_What is required_:
Show the lines below that contain the string "makes".

>>>>

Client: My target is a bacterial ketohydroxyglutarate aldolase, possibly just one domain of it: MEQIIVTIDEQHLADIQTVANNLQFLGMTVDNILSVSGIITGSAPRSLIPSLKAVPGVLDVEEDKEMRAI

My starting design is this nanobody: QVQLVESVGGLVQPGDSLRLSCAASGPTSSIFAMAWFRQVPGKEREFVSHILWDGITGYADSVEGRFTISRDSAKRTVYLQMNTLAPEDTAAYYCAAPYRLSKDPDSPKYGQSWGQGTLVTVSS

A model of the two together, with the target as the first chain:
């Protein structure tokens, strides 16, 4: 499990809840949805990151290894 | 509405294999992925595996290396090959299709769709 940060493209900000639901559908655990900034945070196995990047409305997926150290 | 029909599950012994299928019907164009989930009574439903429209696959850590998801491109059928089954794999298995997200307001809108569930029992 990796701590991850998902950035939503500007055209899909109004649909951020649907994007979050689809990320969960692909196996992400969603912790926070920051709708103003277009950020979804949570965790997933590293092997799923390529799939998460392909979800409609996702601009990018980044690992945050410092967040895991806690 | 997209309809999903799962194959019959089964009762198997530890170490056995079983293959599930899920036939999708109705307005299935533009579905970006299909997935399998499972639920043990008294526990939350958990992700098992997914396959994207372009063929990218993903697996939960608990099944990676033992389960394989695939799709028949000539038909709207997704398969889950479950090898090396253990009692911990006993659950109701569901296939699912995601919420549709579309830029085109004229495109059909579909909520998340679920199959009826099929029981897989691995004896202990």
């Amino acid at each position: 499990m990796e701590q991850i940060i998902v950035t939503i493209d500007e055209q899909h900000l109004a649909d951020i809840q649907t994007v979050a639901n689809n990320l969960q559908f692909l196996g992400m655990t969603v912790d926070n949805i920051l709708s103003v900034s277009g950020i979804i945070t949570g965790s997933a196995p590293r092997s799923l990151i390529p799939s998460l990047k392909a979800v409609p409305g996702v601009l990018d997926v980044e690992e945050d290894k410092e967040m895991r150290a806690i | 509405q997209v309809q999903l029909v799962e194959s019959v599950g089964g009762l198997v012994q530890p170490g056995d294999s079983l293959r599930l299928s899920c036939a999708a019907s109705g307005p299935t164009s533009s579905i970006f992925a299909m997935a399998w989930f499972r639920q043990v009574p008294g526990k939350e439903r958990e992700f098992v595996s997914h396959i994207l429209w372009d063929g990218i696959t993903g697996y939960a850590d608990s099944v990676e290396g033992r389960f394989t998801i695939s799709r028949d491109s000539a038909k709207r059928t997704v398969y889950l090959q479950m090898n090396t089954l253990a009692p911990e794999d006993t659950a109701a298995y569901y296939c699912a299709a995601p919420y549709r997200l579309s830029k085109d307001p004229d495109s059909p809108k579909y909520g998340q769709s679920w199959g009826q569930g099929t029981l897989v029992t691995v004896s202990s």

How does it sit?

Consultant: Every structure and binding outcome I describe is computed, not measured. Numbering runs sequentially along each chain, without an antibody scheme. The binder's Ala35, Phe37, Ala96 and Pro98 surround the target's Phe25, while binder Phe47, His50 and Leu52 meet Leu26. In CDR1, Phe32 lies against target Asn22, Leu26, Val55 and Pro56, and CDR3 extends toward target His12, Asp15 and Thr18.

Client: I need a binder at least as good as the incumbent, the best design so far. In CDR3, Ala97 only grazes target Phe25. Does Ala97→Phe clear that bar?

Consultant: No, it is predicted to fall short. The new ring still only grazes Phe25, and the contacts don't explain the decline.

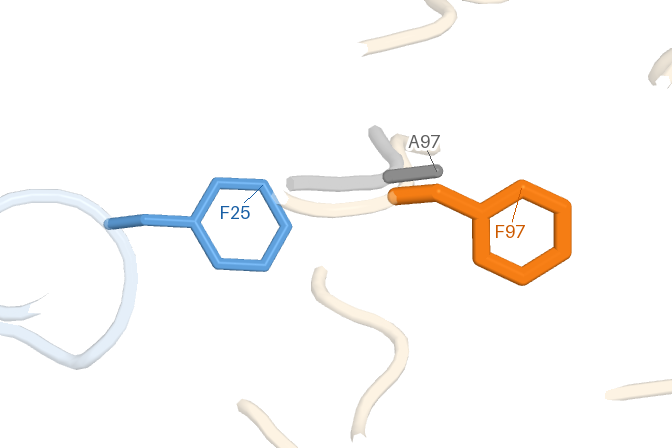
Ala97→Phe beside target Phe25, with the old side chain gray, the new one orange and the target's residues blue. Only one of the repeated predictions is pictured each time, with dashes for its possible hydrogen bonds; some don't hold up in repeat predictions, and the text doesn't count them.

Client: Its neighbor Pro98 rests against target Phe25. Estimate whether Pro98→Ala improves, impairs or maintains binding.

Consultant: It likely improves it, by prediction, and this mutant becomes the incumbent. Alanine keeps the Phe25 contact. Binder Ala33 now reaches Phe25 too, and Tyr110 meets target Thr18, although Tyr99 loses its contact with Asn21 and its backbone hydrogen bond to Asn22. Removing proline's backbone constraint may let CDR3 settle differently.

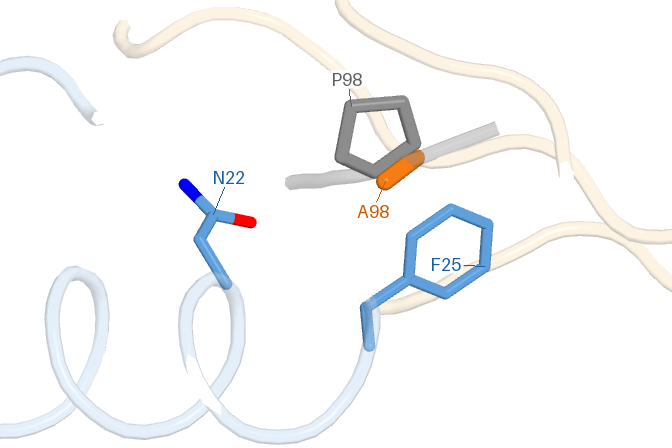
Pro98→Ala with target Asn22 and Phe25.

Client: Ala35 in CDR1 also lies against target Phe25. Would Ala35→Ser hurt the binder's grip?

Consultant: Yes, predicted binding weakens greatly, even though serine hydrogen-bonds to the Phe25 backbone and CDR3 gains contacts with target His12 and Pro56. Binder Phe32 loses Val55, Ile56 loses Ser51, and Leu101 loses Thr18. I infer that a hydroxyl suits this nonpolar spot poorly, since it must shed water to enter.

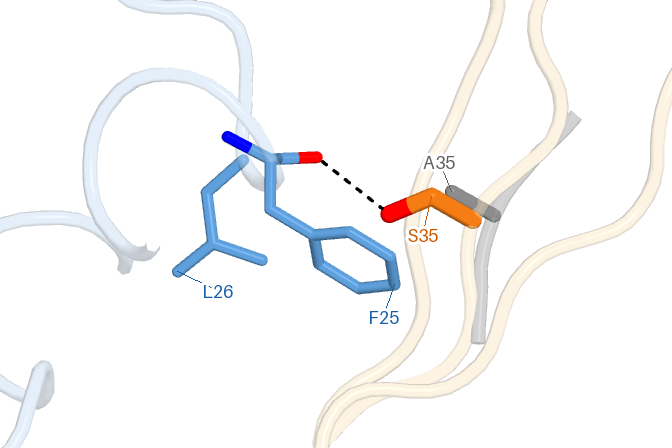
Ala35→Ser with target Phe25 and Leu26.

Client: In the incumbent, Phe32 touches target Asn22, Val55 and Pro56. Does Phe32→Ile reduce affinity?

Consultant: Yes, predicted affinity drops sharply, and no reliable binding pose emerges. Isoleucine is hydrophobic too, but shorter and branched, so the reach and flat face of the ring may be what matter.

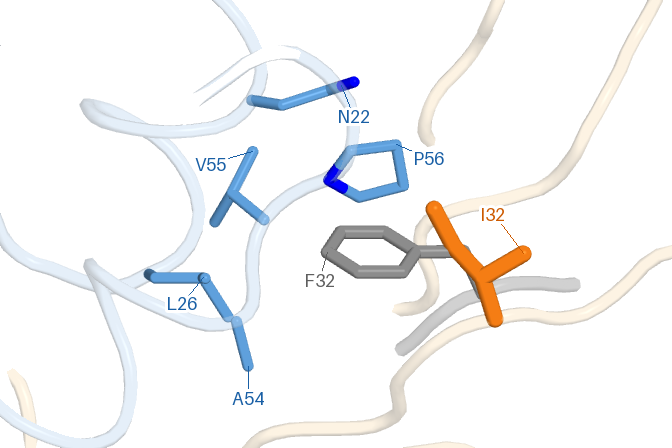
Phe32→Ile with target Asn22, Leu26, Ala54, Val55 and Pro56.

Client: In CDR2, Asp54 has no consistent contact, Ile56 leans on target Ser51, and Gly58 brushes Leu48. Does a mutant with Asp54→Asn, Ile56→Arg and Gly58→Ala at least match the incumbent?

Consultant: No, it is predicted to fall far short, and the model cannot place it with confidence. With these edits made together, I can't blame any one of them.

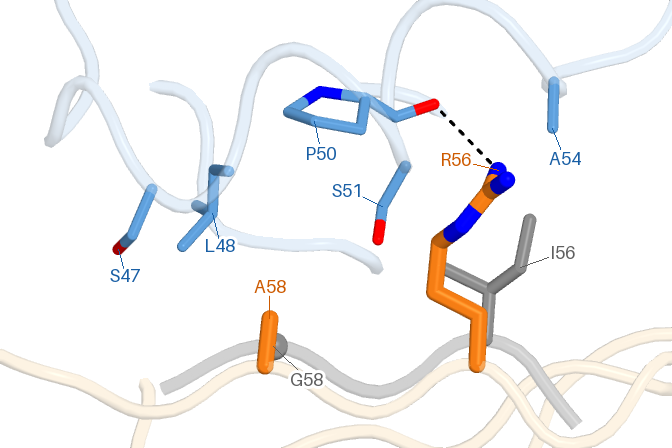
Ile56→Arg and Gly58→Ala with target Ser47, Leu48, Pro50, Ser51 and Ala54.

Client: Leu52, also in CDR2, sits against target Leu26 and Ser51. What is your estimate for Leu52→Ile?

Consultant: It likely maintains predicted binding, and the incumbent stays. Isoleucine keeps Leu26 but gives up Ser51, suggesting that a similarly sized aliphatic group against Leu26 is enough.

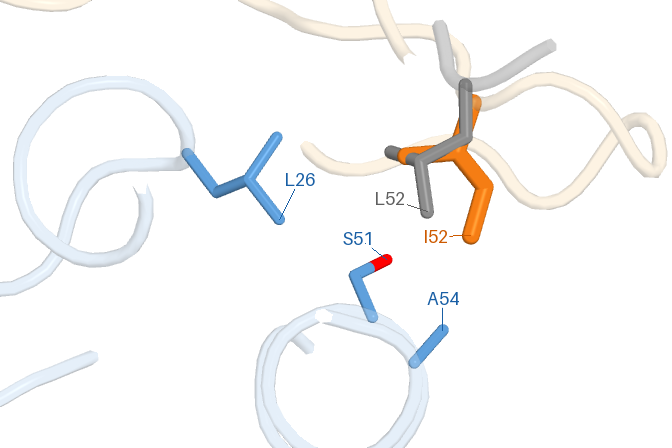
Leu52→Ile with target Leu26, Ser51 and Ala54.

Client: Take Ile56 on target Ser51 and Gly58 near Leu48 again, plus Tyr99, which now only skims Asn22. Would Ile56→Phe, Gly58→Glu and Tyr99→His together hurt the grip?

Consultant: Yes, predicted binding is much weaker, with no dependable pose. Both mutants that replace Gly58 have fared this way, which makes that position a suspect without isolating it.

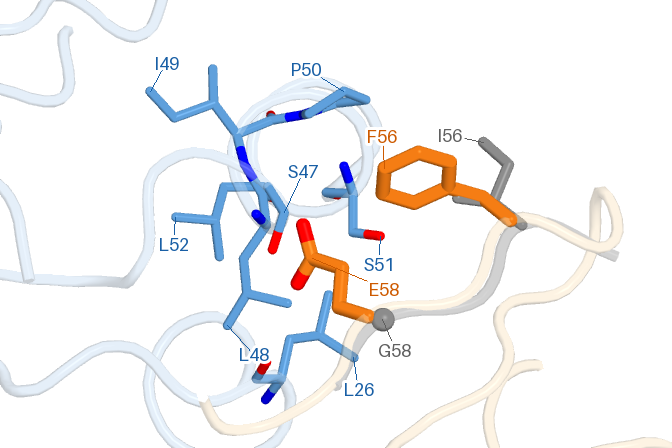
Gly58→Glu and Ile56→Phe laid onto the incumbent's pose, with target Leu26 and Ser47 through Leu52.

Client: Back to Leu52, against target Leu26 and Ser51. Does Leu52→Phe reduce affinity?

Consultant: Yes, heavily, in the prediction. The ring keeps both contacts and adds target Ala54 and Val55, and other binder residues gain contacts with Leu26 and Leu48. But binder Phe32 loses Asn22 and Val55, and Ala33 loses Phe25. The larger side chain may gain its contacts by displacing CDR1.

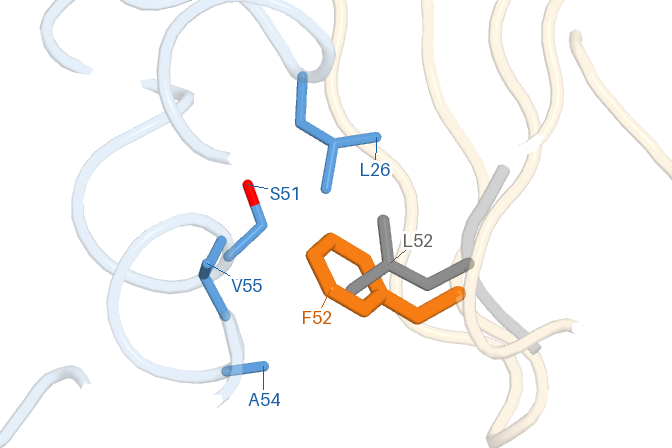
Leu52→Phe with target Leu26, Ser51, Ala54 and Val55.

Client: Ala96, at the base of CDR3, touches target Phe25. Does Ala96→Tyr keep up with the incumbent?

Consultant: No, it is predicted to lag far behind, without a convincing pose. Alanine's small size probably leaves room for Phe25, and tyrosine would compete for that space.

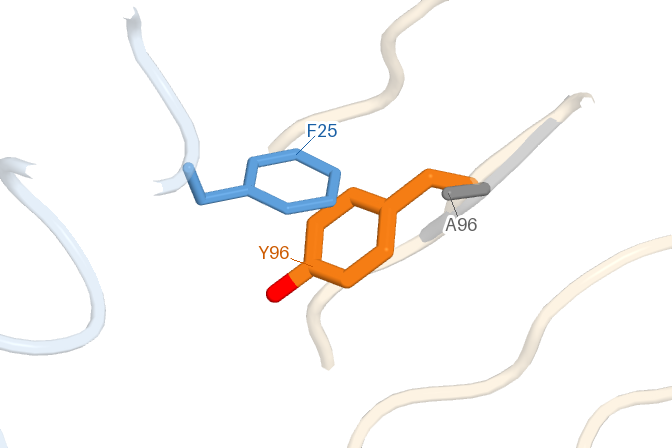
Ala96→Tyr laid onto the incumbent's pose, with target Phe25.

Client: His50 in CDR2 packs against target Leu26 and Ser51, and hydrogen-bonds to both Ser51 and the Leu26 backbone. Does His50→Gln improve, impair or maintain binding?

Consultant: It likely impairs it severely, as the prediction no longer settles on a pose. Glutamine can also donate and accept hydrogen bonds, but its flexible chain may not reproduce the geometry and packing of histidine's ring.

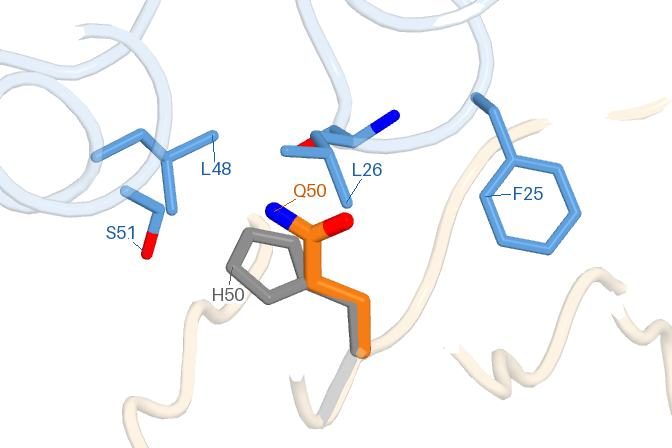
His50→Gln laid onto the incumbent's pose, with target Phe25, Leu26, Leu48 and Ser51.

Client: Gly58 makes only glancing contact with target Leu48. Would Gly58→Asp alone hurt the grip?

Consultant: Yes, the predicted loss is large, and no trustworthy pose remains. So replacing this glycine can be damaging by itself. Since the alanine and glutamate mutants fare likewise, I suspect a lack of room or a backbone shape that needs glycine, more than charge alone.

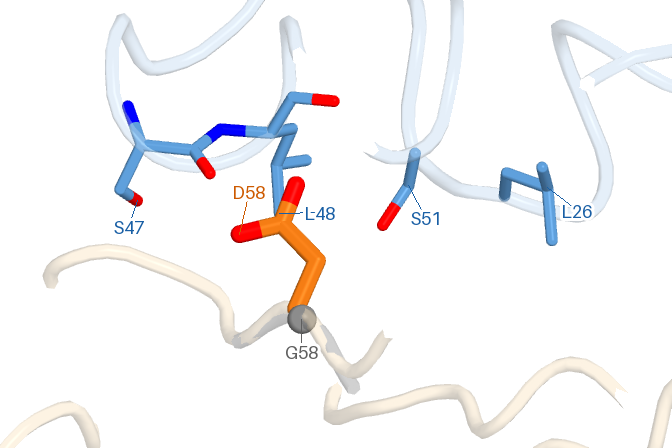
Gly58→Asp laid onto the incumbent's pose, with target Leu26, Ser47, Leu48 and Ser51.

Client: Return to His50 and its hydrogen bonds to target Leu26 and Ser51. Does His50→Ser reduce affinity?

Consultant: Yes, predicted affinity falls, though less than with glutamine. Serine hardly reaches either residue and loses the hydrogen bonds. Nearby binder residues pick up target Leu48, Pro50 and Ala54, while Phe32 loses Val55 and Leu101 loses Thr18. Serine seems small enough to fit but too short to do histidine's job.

<<<<

_Result below_:
Consultant: Yes, predicted binding is much weaker, with no dependable pose. Both mutants that replace Gly58 have fared this way, which makes that position a suspect without isolating it.
Client: Gly58 makes only glancing contact with target Leu48. Would Gly58→Asp alone hurt the grip?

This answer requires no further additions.